In a disk cache system for writing data, a path for communicating between the magnetic disk controllers is provided as an access path for a shared magnetic disk device, and one magnetic disk controller is connected via this path. Copy the cache data held by the other to the other cache, recognize the data by both magnetic disk controllers, and send it to the magnetic disk device via the magnetic disk controller instructed by the host device. A dual system of a magnetic disk controller characterized by writing data. 2. A magnetic disk controller in an operating state.

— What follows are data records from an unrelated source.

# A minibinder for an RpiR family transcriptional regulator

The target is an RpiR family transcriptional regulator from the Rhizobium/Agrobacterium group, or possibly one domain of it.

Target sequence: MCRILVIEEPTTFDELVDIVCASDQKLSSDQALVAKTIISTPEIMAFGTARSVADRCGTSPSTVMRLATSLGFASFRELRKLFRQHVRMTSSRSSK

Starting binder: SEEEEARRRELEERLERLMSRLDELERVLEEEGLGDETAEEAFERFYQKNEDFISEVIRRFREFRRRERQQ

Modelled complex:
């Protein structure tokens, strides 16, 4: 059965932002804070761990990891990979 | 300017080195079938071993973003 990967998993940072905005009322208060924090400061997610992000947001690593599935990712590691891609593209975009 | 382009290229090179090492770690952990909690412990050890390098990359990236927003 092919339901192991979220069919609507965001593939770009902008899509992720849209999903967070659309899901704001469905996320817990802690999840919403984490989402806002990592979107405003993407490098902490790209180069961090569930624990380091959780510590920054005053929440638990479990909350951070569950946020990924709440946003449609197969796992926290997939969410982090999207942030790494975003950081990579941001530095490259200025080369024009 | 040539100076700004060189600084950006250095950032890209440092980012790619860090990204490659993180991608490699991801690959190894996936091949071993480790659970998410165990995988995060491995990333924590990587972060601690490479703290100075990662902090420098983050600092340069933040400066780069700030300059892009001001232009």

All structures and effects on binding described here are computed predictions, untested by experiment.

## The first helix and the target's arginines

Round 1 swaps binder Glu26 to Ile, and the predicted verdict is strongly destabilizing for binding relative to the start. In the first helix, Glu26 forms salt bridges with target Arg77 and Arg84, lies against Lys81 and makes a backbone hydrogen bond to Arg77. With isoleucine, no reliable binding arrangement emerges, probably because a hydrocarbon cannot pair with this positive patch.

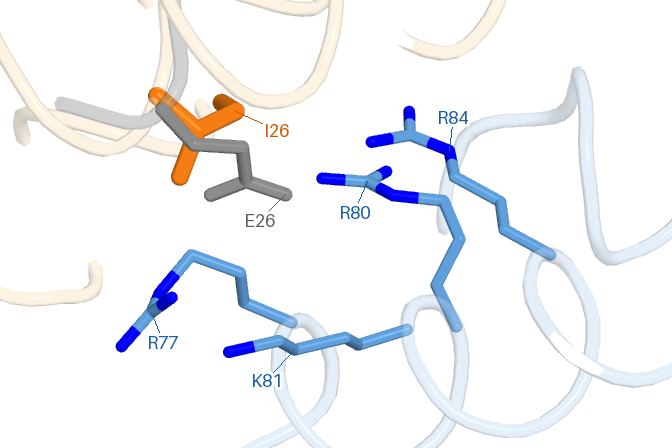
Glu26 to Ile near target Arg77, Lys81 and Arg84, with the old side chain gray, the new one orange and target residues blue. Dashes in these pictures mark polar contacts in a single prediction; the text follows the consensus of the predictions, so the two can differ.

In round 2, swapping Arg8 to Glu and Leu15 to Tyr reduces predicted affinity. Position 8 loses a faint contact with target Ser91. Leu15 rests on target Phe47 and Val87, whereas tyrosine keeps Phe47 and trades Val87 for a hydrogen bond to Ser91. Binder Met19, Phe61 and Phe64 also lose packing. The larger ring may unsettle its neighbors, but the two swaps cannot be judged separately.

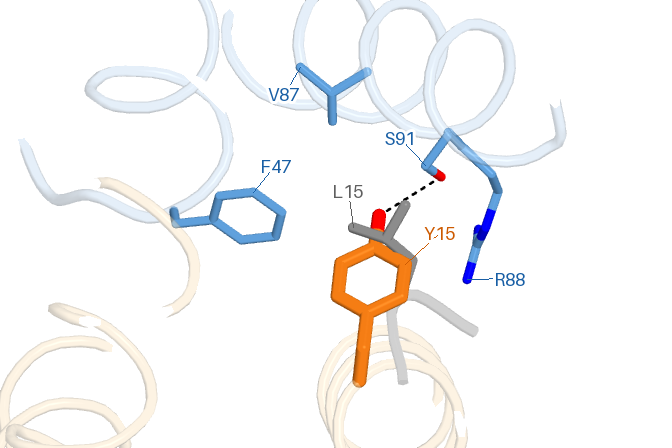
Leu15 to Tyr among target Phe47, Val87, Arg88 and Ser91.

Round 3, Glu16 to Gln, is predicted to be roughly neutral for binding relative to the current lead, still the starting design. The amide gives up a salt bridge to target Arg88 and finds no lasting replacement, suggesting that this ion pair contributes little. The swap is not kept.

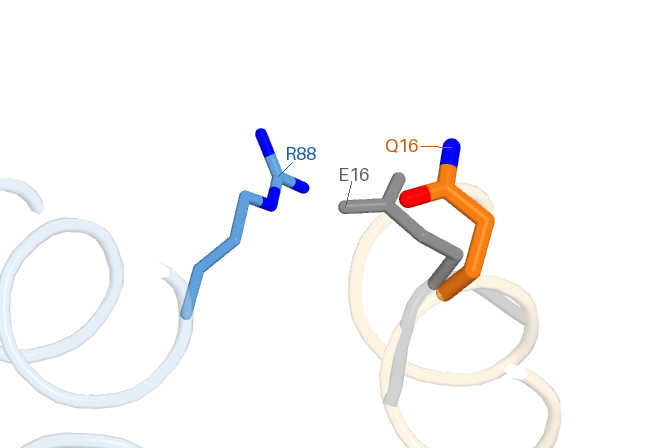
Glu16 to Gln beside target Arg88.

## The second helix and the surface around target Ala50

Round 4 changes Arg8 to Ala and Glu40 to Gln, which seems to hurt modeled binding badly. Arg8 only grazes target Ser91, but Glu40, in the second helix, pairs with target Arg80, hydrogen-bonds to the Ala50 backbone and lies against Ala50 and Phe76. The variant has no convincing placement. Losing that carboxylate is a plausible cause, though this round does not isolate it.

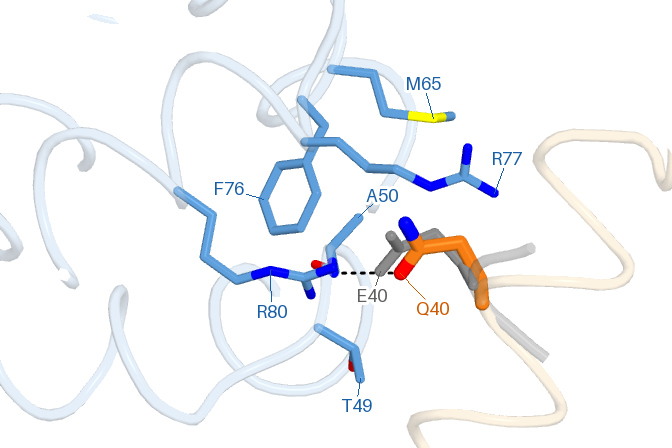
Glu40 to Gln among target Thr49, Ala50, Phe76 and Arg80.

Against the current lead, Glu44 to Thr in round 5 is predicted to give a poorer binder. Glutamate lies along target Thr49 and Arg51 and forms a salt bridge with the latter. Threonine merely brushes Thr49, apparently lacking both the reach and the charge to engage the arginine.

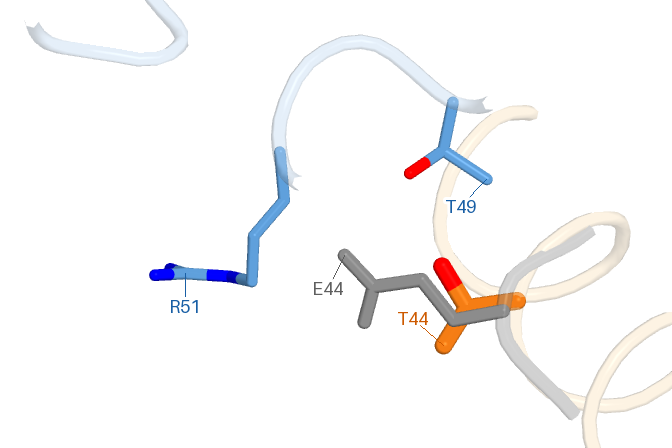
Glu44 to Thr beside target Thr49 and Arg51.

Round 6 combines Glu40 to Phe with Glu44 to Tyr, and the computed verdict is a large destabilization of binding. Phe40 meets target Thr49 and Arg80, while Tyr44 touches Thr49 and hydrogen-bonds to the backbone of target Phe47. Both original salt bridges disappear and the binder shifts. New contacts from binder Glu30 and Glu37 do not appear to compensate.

Always sends a copy of the cache data to the magnetic disk controller in the standby state and sends it to the magnetic disk device via the magnetic disk controller in the standby state when a failure occurs. 2. The duplex system of a magnetic disk controller according to claim 1, wherein writing is performed to the magnetic disk controller. 3. A plurality of magnetic disk controllers each have a built-in CPU, and the CPU issues a command including a write address to the other magnetic disk controller and obtains data from a host device. Data to the cache of its own system at the same time as writing to the cache of the other system via the access path, and after returning the status to the host device, it receives the command from the other magnetic disk controller and 2. The duplex system for a magnetic disk controller according to claim 1, wherein the disk controller obtains directory information of data written in the magnetic disk device and prepares for updating the directory of its own system.